Currently, in Procgen, (1) one can not get the level id that is being played before the first action is taken. (2) Also, one can not set the level id unless the environment has only one level, and if you are dealing with many levels you may have to create the environment from scratch for each level. (3) Last, one can not specify an initial state other than the original initial state (e.g. a random valid state).

It would be cool to have these features in Procgen. Any comment on how to start adding these features would also be appreciated.
We need the third feature more urgently as we have workarounds for others. Would it be correct if we assign an arbitrary valid observation as the initial observation instead of using env.reset()?

I'm afraid I don't understand why you would want to do #3. What constitutes a random valid state? Is that different from a random initial state?

Actually, what I meant by a random valid state is a particular valid state from the state space. In my thinking, let's say in maze game, valid states would correspond to different positions of the agent in the map, changing walls or the cheese would be invalid.

It is different from any random initial state in the sense that I should be able to initiate the agent from a particular state of my interest. In other words, I want to observe the agents behavior when it starts playing from a particular state.

You can refer to this sentence "Given the capacity to restart the agent in states corresponding to its past observations, ..." in this paper.

Oh, so is it sufficient to be able to save and restore environment state?

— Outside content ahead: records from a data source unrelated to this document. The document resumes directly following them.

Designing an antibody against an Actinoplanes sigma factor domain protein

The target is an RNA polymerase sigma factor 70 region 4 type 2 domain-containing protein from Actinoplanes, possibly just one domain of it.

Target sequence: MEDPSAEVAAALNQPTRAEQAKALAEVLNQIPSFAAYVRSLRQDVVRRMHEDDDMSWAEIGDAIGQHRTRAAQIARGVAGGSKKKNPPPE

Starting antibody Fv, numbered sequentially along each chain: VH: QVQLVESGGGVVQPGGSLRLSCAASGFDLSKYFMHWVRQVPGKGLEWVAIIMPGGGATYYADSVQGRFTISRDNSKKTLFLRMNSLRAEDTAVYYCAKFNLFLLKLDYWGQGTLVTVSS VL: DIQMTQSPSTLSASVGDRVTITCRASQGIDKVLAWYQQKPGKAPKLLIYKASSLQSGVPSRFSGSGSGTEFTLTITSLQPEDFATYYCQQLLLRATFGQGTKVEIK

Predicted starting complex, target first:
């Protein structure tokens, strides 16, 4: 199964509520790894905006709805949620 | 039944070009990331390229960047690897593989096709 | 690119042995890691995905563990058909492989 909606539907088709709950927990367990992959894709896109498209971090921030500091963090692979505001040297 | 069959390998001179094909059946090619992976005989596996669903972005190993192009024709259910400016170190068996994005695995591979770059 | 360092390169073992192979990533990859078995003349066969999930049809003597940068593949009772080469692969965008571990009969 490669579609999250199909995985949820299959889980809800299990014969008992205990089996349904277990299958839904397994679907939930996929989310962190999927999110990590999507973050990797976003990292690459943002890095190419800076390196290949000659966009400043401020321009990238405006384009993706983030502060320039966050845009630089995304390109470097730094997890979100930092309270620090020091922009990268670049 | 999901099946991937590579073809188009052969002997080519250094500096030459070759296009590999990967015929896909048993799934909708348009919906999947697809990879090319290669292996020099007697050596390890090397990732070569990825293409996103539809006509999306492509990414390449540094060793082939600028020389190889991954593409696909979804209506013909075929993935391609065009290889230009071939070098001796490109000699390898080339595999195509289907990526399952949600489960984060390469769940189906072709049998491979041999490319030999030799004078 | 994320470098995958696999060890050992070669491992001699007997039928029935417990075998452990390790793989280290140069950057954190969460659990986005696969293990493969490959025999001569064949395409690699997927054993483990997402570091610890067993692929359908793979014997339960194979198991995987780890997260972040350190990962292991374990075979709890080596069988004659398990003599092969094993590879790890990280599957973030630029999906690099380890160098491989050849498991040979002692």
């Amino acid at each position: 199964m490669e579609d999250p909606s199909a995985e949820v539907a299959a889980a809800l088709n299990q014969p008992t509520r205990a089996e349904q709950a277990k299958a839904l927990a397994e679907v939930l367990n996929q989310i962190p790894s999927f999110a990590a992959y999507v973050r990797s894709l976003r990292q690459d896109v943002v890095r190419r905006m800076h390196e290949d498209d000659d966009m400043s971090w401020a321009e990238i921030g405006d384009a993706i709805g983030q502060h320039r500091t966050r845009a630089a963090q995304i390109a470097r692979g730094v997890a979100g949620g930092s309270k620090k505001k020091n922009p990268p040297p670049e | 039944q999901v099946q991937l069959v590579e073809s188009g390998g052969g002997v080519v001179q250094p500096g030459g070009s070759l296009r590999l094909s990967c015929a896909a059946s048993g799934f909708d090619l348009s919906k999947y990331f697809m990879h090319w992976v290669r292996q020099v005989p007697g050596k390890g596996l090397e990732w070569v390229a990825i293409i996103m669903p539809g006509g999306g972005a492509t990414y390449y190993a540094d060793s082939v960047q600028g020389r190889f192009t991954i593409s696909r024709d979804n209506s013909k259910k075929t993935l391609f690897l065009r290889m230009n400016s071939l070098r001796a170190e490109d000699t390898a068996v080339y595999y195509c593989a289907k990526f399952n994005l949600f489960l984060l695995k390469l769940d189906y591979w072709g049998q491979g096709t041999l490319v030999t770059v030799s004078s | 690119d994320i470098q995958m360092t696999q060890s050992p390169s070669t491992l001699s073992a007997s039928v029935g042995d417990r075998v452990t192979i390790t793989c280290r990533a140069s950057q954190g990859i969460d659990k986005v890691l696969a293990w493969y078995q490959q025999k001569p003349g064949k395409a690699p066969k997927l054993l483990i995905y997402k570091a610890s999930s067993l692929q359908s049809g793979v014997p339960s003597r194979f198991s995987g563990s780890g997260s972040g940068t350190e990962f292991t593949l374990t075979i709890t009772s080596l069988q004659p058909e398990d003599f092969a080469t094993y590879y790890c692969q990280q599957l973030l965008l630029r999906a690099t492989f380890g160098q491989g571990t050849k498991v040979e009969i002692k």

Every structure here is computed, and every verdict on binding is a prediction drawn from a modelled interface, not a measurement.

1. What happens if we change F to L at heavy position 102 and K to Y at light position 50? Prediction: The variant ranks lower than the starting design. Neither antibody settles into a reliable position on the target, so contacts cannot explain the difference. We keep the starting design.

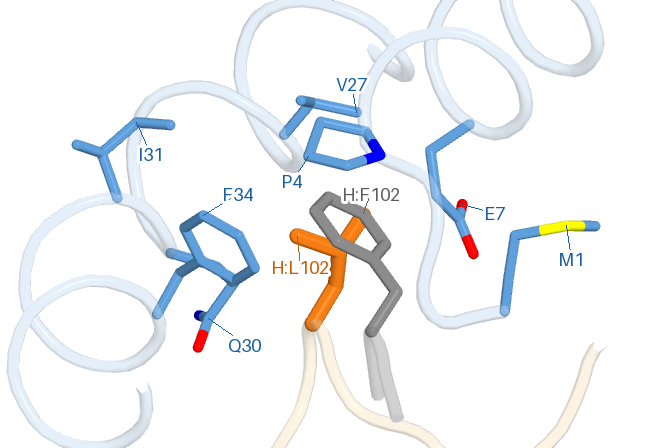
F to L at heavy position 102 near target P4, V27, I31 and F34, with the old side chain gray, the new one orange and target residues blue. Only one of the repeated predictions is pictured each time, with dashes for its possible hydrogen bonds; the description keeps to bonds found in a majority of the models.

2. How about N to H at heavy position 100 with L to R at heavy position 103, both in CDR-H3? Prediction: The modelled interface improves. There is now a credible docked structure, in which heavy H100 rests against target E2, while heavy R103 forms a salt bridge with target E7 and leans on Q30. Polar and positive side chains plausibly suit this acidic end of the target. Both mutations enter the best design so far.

You need an agent to produce the states that you want to save.

Yes, this should do I guess. But when I restored a previously saved state reward should start from 0.

Some of your requests may be addressed by the next version of procgen though it won't be out for a few weeks.

OK thank you very much for the responses. I will either implement it by myself or find a workaround. I have another questoin related to initial states and Procgen.

From what I read, diversifying the initial states can help agent to learn better (e.g. human start in ALE etc.). Do you see any reason that random initial states can not help for

  1. better training performance
  2. better generalization performance

in Procgen environments?

My first experiments on this resulted with a much poorer training performance in Starpilot game. Currently, I am reviewing my code if there is a bug or something.

It probably helps more in ALE because there is basically only a single initial state.

In Procgen there is a fairly diverse set of initial states (1 per level seed) and the set of available states are subjectively more diverse.

But still this diversity may not be enough for generalization (e.g. 500 level generalization). I hypothesize that, if adding more levels helping generalization (as shown in the paper), then one can diversify the initial states of the existing levels to get a better generalization performance.

Could you also let us know if restoring states is likely to be included in the next version?

It's likely

For now, we have implemented a workaround in our own fork.